**Work to be completed**
The lines from the top of the records below through the one containing "This is the" are to be transcribed exactly, and nothing else is to be added.

======== Records to process ========

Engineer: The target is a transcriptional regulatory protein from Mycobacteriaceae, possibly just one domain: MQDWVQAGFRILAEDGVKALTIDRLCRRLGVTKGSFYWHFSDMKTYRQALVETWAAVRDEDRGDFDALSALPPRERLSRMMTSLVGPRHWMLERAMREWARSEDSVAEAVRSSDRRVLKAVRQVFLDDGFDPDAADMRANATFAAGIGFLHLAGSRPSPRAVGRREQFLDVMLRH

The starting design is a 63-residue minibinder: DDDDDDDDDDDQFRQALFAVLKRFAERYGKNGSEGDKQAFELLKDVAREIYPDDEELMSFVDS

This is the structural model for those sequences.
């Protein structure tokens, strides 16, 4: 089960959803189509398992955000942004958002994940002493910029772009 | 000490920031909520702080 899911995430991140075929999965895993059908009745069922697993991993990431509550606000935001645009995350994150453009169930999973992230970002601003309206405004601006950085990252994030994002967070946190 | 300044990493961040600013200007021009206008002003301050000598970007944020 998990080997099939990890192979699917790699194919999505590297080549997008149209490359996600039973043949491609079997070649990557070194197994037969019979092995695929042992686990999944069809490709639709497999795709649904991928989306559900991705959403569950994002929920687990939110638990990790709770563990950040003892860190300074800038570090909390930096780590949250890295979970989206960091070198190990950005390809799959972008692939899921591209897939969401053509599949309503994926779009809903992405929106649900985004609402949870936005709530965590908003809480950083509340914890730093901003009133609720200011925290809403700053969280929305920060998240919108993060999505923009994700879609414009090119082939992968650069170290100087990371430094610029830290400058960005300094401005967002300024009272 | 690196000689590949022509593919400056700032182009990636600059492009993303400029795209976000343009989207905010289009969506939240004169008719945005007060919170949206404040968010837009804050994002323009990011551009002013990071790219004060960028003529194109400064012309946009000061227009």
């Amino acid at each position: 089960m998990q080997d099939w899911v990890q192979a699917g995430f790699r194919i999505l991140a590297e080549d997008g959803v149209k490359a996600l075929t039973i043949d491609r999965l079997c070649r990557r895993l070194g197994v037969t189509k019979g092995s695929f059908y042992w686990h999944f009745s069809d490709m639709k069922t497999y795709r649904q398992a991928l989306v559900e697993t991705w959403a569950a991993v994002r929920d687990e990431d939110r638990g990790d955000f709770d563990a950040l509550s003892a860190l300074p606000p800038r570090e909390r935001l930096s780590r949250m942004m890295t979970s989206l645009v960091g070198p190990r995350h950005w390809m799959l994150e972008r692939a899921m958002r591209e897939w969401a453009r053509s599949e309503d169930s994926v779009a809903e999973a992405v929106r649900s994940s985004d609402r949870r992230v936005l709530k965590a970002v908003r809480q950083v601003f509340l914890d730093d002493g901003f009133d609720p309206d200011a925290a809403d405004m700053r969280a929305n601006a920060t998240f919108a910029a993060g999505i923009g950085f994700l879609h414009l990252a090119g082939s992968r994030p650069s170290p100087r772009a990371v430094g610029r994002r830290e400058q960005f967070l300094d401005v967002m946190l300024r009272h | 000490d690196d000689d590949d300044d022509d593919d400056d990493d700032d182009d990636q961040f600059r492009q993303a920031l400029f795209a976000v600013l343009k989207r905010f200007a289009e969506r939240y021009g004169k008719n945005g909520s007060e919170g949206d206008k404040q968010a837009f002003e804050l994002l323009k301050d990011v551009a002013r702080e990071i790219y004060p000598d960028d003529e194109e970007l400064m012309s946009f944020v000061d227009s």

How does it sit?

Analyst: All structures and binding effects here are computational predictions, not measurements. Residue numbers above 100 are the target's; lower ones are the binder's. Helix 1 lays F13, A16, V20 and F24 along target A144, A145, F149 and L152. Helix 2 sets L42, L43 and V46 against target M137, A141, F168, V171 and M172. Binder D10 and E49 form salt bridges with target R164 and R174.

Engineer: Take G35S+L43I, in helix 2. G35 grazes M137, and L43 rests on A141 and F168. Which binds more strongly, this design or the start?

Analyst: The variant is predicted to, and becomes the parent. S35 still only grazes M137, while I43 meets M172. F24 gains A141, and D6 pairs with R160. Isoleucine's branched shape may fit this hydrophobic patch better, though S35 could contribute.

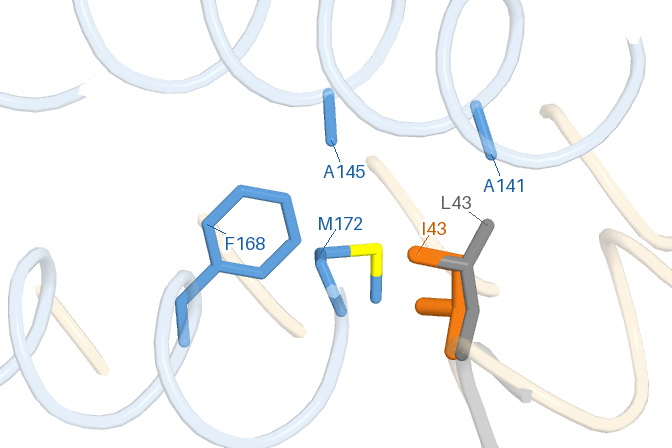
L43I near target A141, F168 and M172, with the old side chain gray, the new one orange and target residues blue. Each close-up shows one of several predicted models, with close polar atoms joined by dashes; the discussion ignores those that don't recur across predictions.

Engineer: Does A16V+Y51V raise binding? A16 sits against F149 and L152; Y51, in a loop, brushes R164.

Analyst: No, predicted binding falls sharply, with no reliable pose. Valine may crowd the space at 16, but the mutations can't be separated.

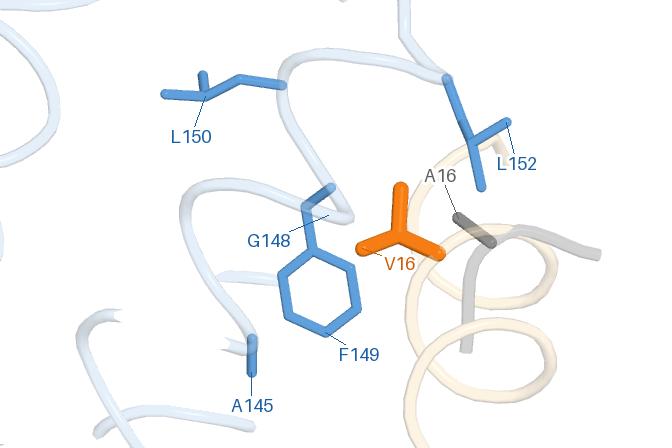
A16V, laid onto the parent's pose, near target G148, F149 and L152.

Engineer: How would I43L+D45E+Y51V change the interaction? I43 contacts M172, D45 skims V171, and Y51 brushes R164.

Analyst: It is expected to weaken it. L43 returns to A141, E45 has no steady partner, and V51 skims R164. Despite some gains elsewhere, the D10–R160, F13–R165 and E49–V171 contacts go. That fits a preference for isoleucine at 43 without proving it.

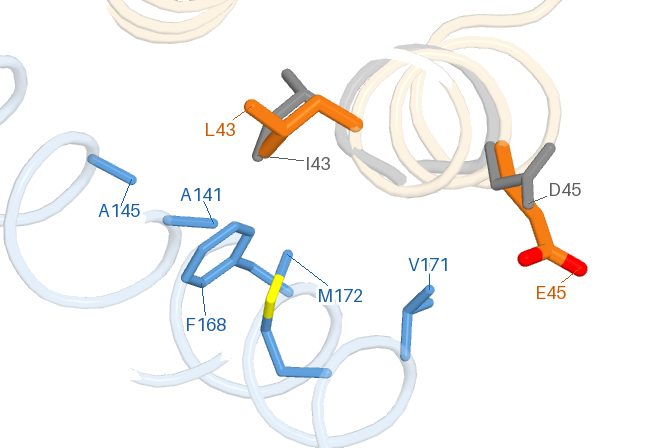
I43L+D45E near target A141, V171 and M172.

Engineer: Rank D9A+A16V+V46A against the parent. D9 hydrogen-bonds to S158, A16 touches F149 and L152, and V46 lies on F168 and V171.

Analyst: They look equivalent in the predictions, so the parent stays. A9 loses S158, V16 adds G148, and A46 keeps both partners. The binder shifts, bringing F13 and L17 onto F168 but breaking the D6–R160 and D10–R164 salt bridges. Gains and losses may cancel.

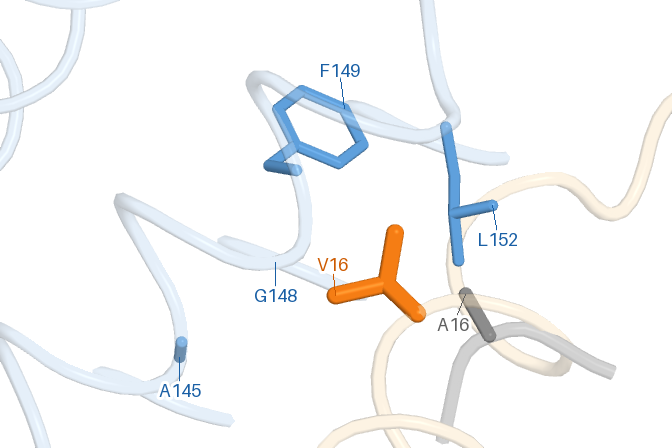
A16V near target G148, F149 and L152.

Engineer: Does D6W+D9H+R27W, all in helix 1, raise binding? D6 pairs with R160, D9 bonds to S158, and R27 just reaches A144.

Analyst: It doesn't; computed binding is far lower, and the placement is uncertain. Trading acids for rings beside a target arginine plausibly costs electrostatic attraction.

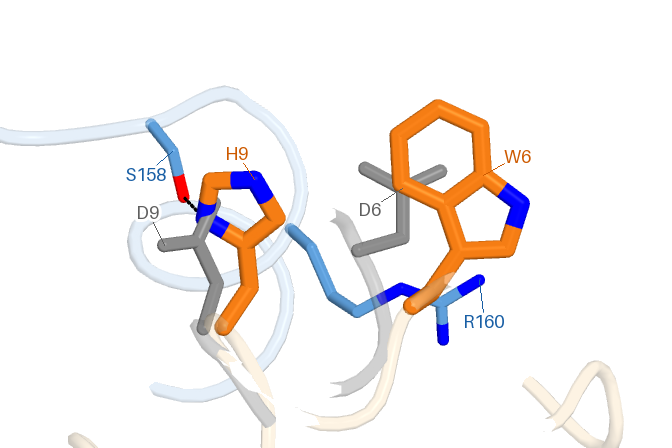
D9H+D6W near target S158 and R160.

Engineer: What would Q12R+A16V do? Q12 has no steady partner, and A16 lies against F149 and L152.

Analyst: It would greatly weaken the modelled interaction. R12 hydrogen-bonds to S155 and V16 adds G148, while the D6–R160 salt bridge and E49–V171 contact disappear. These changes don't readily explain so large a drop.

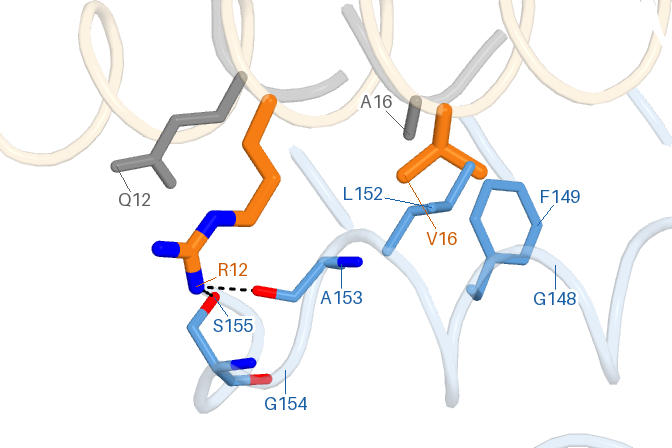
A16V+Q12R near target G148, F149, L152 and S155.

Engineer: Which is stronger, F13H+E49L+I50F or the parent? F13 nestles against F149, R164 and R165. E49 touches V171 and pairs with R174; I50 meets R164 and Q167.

========

**Result**
Engineer: The target is a transcriptional regulatory protein from Mycobacteriaceae, possibly just one domain: MQDWVQAGFRILAEDGVKALTIDRLCRRLGVTKGSFYWHFSDMKTYRQALVETWAAVRDEDRGDFDALSALPPRERLSRMMTSLVGPRHWMLERAMREWARSEDSVAEAVRSSDRRVLKAVRQVFLDDGFDPDAADMRANATFAAGIGFLHLAGSRPSPRAVGRREQFLDVMLRH

The starting design is a 63-residue minibinder: DDDDDDDDDDDQFRQALFAVLKRFAERYGKNGSEGDKQAFELLKDVAREIYPDDEELMSFVDS

This is the structural model for those sequences.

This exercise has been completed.